Challenges and solutions
Numerous challenges can complicate and slow down the data annotation process. The main ones are:
Data quality: Sensors can be inaccurate, and satellite imagery has uncertainties. The study “Impact of Training Data Uncertainty on Machine Learning-Based Habitat Classification in Coastal Zones” (2025)confirms that uncertainty in manual annotation of ecological data is a significant cause of low accuracy of AI models. This leads to erroneous mapping of important ecosystems and reduces the effectiveness of conservation measures.
Scope and availability: Many datasets are limited to a region or season, and some datasets are paid or come in different formats. For example, the climatological dataset HighResClimNevada (2025) has a resolution of ~1 km for a region of southern Spain. In the paper, the authors point out that “observational data in this region are short and contain errors due to instrumental imprecision or poor calibration” and that “satellite products often have significant uncertainties and short time series”.
Ethical aspects: Training AI models requires large amounts of data on climate, energy, environmental indicators, and human behavior. This raises issues of privacy and data protection. The article “Privacy‑Preserving Analytics for Smart Meter (AMI) Data: A Hybrid Approach to Comply with CPUC Privacy Regulations” (2025) shows that privacy‑preserving approaches have been used to analyze energy consumption data from “smart meters”: anonymization, differentiated privacy, federated learning, cryptographic methods, etc. This has allowed analytics to be performed without revealing sensitive information about individual households.
Sensor calibration, data verification, synthetic and crowdsourced datasets, format standardization, and open platforms are used to overcome these challenges. It is also essential to protect privacy and use federated learning to analyze sensitive data, such as energy consumption.
Innovation and expectations in climate AI
In the field of climate technology, key innovations are focused on developing high-precision AI models for environmental monitoring.
These include:
- High spatial resolution. Machine learning technologies utilize satellite data to create detailed maps of urban emissions, enabling the precise identification of pollution sources.
- Hourly transport modeling. AI integrates big data to provide hourly traffic modeling and estimates of CO₂ emissions at the street level, which is important for real-time urban flow management.

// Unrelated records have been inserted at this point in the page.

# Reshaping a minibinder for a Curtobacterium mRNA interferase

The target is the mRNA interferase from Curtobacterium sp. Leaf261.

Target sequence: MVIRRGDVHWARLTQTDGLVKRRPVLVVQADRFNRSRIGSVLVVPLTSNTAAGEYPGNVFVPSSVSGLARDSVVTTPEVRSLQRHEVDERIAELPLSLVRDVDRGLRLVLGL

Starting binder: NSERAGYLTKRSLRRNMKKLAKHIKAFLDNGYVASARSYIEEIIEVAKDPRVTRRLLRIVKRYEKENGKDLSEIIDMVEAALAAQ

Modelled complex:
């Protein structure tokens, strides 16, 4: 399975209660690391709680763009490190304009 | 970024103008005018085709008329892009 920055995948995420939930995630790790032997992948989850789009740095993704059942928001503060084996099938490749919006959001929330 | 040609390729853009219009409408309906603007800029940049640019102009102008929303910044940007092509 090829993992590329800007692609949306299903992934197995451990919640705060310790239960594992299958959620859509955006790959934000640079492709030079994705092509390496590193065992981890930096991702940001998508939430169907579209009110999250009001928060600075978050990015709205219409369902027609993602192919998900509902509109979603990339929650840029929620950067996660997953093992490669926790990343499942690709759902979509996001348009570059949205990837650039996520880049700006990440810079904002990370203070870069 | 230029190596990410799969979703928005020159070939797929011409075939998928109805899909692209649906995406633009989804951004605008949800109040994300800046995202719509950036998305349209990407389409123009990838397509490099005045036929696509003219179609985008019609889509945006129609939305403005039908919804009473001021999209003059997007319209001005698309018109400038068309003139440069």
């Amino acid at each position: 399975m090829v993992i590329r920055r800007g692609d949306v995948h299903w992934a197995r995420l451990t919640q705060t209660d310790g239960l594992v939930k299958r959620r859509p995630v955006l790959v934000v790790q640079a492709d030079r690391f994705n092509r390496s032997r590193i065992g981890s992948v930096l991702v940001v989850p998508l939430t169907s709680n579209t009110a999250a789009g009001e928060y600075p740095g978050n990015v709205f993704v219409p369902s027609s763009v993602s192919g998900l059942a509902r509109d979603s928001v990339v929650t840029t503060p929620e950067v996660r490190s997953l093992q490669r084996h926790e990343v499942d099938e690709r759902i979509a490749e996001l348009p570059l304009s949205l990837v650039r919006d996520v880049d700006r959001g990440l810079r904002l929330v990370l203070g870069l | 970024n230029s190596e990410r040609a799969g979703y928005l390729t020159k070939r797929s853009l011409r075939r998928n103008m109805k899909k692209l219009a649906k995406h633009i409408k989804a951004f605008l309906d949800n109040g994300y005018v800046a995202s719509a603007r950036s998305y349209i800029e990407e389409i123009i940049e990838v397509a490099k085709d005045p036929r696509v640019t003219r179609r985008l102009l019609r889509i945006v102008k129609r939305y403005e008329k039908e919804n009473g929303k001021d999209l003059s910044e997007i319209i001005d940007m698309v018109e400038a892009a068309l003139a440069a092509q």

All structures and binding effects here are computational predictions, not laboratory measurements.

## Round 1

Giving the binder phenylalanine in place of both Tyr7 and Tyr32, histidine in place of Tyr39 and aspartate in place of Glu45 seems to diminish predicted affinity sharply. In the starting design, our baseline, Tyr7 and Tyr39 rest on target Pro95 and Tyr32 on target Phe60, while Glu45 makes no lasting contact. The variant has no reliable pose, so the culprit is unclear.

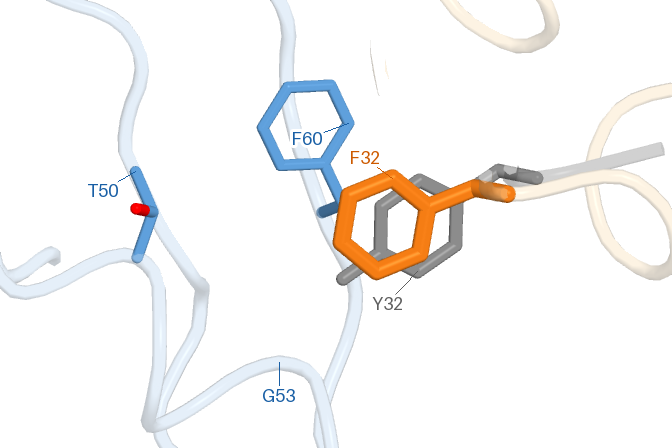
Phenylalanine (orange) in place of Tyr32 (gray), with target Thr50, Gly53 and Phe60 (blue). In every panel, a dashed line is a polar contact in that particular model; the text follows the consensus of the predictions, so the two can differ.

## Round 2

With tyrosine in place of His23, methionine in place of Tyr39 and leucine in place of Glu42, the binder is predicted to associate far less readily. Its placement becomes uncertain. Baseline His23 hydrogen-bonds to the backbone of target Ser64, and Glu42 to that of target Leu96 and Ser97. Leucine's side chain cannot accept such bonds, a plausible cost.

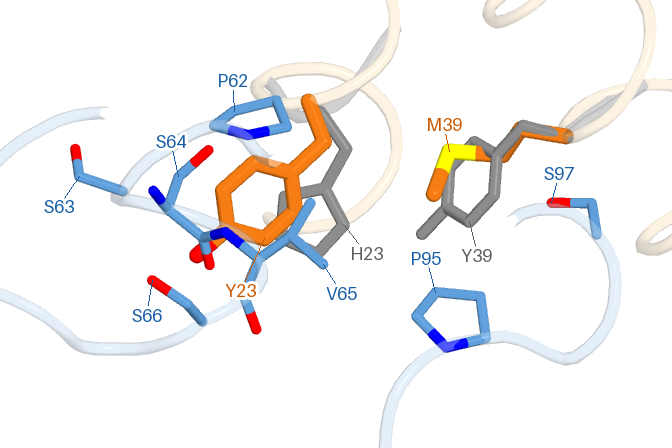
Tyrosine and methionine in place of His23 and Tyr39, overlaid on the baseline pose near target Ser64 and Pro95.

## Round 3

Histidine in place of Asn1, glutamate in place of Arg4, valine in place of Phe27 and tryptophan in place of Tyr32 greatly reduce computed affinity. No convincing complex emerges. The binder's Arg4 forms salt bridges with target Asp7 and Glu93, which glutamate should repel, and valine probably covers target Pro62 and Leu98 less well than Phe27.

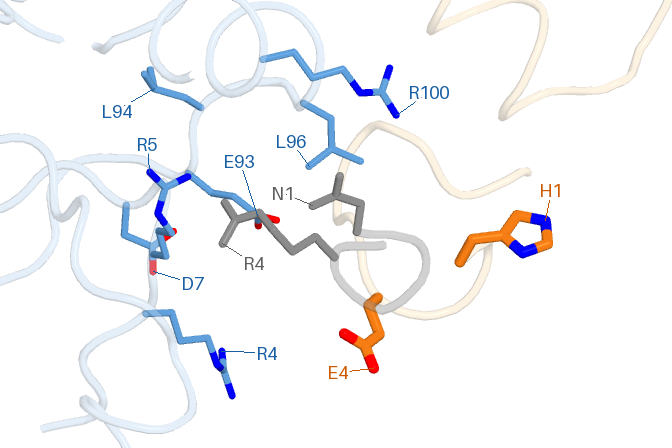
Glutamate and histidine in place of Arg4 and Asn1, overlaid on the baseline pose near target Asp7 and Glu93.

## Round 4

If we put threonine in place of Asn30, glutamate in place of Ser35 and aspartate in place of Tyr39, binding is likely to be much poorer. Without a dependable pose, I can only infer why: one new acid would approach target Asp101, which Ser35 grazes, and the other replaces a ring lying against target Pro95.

- Acoustic monitoring. In the field of biodiversity, AI systems are being implemented to analyze acoustic data and monitor populations, detecting early signs of stress in ecosystems.
Future expectations are focused on the transition to predictive ecology. This means developing multifunctional early warning systems that can predict not only the weather but also the risks of invasive species spread, as well as model the migration routes of wild animals under the influence of climate change.